= Chubby Hubby =

Blogger in Singapore

Chubby Hubby or Aun Koh (born 1972) is a blogger from Singapore. His blog consists of dining reviews, travelling, wine and recipes for baking and cooking. It also consists of many photographs of the food, most being digitally altered. The blog earned reviews in the Guardian and was nominated for the world's best urban food blog in the 2005 Urban Blogging Awards.

== Education ==
Koh graduated from Columbia College of Columbia University in 1996.

== Career ==
Koh was mentioned in Prime Minister Lee Hsien Loong's National Day Rally speech in 2006, as an example of Singaporean blogs on the internet. Singapore newspaper The Straits Times has mentioned him several times in articles about the hottest blogs, blogs to watch and the most popular food blogs. He was interviewed by Newsweek and mentioned in The New York Times, the South China Morning Post and The Guardian.

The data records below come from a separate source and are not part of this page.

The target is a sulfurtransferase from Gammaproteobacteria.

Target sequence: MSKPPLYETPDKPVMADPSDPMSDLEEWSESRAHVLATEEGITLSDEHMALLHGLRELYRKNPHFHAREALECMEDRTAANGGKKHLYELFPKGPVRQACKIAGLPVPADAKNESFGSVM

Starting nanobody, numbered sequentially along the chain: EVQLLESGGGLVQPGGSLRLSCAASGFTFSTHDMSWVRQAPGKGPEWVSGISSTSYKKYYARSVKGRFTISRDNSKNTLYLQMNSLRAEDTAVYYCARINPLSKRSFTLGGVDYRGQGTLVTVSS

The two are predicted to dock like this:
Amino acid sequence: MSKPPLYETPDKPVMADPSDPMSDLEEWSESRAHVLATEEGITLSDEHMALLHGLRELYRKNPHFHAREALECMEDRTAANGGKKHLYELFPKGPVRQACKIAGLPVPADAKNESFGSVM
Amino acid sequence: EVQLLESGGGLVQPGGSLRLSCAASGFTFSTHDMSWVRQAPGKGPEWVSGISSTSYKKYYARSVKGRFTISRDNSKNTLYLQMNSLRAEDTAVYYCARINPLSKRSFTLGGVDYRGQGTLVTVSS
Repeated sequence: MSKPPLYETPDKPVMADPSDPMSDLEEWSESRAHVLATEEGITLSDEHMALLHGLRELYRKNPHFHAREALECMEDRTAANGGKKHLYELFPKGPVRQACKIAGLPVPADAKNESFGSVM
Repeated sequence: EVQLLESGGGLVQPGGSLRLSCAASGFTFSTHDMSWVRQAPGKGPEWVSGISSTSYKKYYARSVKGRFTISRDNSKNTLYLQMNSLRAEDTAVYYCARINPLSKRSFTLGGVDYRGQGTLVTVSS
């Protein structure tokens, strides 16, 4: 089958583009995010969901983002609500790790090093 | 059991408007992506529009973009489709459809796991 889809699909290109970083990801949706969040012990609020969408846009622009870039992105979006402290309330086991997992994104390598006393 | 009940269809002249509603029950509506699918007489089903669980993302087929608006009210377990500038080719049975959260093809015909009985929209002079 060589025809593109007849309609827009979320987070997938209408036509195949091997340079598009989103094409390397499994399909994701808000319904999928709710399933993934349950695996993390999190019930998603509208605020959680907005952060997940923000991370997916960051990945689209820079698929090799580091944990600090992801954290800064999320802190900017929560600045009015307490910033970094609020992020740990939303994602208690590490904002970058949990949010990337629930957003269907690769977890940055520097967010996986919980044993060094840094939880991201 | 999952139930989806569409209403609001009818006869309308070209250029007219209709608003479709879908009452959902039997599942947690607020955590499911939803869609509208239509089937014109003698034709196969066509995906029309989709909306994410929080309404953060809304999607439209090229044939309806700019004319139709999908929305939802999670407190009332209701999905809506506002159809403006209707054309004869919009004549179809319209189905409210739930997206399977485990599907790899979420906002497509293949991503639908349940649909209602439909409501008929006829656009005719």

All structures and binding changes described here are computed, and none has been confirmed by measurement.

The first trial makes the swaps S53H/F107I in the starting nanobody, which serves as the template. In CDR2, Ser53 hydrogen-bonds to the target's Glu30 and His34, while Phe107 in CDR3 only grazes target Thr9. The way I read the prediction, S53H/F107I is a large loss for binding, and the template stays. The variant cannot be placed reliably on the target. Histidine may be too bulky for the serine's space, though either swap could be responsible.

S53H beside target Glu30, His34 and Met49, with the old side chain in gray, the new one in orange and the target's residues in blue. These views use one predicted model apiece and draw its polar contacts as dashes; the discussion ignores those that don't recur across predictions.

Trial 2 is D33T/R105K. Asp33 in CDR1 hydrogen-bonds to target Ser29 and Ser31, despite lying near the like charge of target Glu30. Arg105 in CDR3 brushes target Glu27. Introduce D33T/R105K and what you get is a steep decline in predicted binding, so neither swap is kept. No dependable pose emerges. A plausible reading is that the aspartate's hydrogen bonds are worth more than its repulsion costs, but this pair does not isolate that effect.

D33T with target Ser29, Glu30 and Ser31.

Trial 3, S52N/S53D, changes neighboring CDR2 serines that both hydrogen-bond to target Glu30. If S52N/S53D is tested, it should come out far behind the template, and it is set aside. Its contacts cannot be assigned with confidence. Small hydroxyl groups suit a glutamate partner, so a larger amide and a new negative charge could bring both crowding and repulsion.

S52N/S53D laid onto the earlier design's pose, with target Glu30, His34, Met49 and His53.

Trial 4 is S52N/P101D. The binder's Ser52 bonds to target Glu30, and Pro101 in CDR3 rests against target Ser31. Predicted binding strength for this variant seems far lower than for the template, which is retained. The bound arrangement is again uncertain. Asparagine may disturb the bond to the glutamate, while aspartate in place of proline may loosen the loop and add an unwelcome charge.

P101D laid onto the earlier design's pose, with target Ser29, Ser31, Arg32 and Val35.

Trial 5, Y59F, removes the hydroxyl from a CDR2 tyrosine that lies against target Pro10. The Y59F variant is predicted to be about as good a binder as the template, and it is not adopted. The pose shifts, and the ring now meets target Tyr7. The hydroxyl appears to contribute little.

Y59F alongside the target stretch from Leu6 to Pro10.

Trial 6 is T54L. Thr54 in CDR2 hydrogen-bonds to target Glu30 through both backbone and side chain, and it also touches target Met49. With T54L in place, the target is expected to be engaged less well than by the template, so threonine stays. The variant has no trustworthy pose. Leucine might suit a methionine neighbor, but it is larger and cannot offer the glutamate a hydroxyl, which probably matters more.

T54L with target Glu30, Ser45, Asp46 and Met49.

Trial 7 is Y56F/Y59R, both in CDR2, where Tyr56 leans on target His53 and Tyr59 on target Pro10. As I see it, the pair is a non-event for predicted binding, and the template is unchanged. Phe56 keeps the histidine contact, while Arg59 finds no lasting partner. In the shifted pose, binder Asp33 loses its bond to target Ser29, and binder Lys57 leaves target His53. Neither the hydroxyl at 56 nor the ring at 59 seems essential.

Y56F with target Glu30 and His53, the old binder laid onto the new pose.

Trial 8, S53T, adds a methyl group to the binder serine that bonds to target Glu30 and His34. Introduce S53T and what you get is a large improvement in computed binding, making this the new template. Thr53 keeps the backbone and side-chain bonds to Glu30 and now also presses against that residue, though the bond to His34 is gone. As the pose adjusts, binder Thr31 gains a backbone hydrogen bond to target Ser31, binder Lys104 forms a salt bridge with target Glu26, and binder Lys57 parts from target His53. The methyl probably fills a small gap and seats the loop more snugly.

Koh was invited to dine during the finale recording of Bravo Channels 8th Season's Top Chef competition 2010; which was held in Singapore; the shows first international finale location. Koh was not a judge but was a dinner guest.

In 2018, Koh and Wee Teng Wen, managing director of The Lo & Behold Group, opened a private club, Straits Clan, on the site of the former New Majestic hotel in Bukit Pasoh Road. In 2021, the club was fully acquired by the Mandala Group and renamed as the Mandala Club.

== Personal life ==
Koh's father is Tommy Koh, a Singaporean diplomat, lawyer, professor and author who served as Singapore's Permanent Representative to the United Nations.

Koh is married to Tan Su-Lyn, an editor and they have two children.